Australia is building a floating solar power plant that will generate 3.5 MW of electricity to not only supply a water treatment plant, and likely generate more electricity than this facility needs, but also keep the water free from algae formation while maintaining water quality and keeping up with utility demand. The company in charge of project development, Infratech Industries, alleges that because the surface is water, solar panels operate at top temperatures.
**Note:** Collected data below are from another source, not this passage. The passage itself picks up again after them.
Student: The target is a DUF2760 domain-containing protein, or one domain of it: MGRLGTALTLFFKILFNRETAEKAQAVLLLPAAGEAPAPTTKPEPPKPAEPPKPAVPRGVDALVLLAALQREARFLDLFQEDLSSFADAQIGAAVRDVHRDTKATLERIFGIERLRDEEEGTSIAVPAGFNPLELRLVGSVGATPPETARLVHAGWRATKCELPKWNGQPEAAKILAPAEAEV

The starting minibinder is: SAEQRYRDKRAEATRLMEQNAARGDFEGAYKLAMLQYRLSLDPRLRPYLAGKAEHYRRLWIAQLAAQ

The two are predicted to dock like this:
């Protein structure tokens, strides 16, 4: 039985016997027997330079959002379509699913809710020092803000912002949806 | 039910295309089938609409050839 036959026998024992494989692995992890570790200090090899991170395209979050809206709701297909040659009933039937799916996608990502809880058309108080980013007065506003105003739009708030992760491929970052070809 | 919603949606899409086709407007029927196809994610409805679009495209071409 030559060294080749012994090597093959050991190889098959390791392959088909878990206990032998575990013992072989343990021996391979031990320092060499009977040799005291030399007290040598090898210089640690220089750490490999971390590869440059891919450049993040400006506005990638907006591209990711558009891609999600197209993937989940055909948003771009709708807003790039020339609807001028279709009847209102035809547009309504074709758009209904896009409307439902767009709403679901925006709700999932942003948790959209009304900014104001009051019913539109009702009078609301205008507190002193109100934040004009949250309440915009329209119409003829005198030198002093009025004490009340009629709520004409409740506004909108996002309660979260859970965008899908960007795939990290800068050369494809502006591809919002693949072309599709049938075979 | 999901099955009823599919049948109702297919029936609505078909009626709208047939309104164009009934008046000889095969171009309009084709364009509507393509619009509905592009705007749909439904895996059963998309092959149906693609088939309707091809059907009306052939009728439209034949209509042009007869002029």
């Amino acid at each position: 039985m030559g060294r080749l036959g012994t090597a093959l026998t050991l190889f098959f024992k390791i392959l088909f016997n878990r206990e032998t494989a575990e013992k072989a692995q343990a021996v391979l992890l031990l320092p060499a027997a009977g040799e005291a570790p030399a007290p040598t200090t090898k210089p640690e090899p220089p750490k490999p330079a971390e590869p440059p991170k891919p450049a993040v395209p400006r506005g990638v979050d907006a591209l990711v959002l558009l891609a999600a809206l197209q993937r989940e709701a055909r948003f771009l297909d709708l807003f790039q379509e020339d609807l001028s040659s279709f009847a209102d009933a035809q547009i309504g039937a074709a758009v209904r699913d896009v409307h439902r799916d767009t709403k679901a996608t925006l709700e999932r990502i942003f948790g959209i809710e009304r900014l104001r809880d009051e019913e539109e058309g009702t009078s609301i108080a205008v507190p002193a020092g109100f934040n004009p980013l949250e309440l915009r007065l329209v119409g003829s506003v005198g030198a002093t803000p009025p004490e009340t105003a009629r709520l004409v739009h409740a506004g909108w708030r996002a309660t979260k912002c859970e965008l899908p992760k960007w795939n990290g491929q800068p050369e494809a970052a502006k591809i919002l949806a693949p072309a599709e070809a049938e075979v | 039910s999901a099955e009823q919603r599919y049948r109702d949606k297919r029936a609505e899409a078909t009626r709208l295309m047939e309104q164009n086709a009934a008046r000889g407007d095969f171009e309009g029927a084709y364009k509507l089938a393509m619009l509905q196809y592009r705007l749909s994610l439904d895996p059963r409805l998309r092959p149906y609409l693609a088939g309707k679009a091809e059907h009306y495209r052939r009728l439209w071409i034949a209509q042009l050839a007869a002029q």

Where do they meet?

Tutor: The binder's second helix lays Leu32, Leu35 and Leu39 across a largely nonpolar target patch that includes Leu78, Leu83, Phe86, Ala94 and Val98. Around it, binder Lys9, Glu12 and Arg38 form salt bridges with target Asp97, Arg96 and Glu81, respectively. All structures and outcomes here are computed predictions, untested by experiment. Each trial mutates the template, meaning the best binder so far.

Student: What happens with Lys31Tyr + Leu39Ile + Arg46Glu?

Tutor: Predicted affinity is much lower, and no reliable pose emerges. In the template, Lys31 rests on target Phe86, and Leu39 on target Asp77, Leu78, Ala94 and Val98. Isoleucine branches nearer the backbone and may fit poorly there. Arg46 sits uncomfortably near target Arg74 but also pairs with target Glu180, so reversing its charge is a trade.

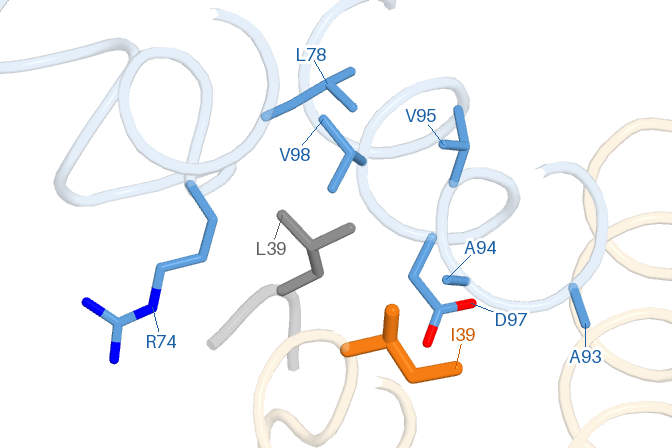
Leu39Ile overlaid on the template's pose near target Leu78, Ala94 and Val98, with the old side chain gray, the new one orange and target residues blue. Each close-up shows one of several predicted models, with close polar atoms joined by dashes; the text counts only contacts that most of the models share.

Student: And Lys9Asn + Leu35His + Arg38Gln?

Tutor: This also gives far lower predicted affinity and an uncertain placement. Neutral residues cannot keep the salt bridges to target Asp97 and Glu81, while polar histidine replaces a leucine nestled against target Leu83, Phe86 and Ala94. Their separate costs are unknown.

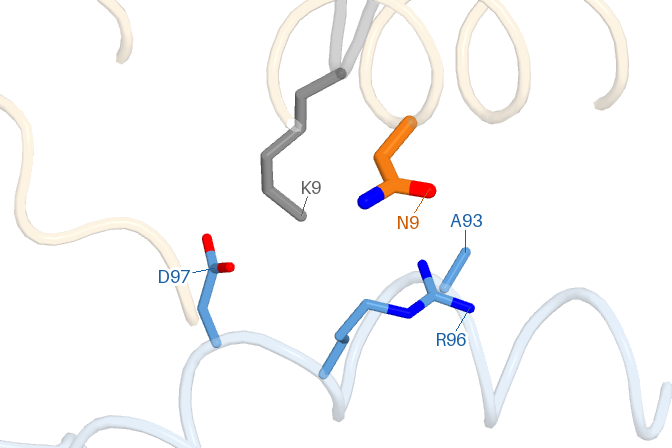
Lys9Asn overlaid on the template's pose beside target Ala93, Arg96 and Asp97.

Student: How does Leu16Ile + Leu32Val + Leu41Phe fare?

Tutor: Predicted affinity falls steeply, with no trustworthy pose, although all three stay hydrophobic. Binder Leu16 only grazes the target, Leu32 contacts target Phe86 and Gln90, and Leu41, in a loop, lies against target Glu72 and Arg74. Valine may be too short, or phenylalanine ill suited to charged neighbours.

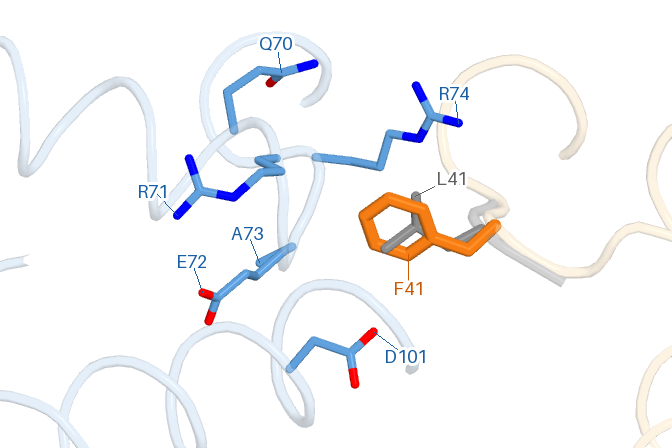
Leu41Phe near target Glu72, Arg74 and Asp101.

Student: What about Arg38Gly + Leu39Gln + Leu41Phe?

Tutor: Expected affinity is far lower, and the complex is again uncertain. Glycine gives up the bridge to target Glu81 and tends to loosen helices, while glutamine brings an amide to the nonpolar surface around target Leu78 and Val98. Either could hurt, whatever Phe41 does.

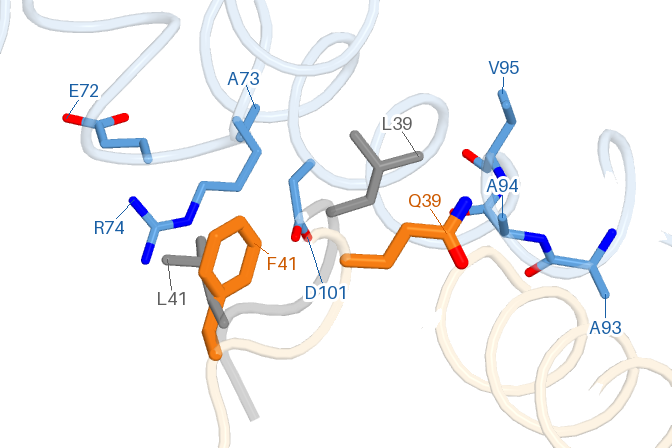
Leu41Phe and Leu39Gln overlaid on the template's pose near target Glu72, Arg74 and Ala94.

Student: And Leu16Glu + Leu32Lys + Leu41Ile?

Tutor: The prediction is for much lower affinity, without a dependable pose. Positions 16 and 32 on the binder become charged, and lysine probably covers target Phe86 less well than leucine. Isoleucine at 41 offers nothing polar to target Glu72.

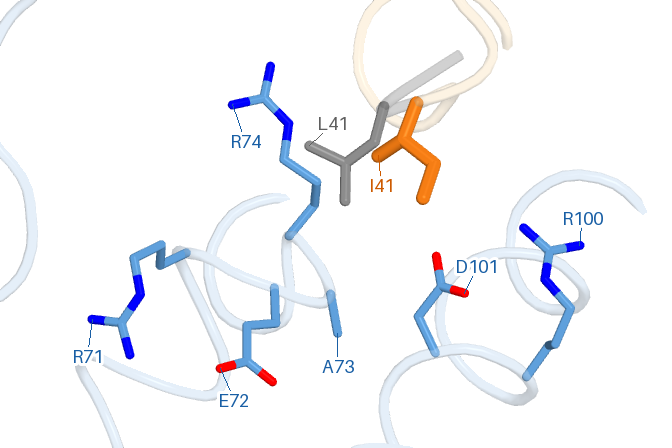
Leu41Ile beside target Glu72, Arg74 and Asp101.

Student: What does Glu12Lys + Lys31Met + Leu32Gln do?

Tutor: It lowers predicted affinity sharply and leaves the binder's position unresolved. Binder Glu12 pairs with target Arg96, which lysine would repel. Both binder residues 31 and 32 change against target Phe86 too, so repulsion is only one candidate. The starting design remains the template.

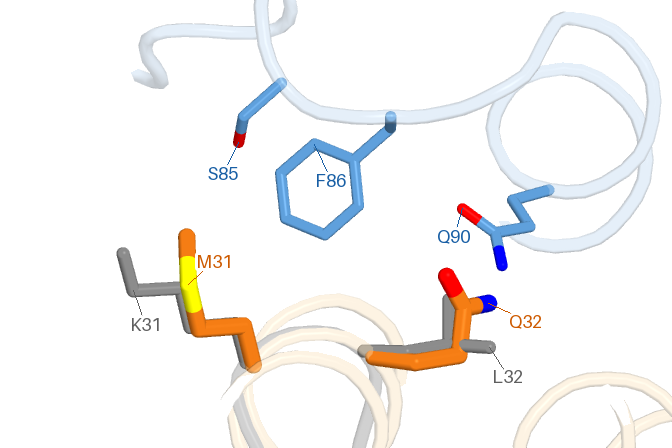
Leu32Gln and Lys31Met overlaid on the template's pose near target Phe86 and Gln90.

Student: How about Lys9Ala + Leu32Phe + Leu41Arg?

The power generation sector is one of the most polluting for the environment and is a major contributor of greenhouse gases (GHGs). Among the least polluting energy is hydropower which is classified as a renewable energy source. However, it has been found that this method of generating electricity is a large emitter of methane. And, according to the Intergovernmental Panel on Climate Change (IPCC), methane (CH4) has the potential to contribute to global warming 21 times more than carbon dioxide (CO2). (Houssaye, 2015). Such is the case with Brazil’s Balbina dam.
The reservoir of the Balbina dam, located in the course of Uatumã River in the Amazon jungle, is a major producer of methane. This is due to the accumulation and decomposition of trees, plants, soil and any organic material in the wake of the flooding that formed the reservoir. This reservoir, like many located in tropical climates, is one of the largest emitters of methane into the atmosphere. (Vincent L. St Louis, 2000).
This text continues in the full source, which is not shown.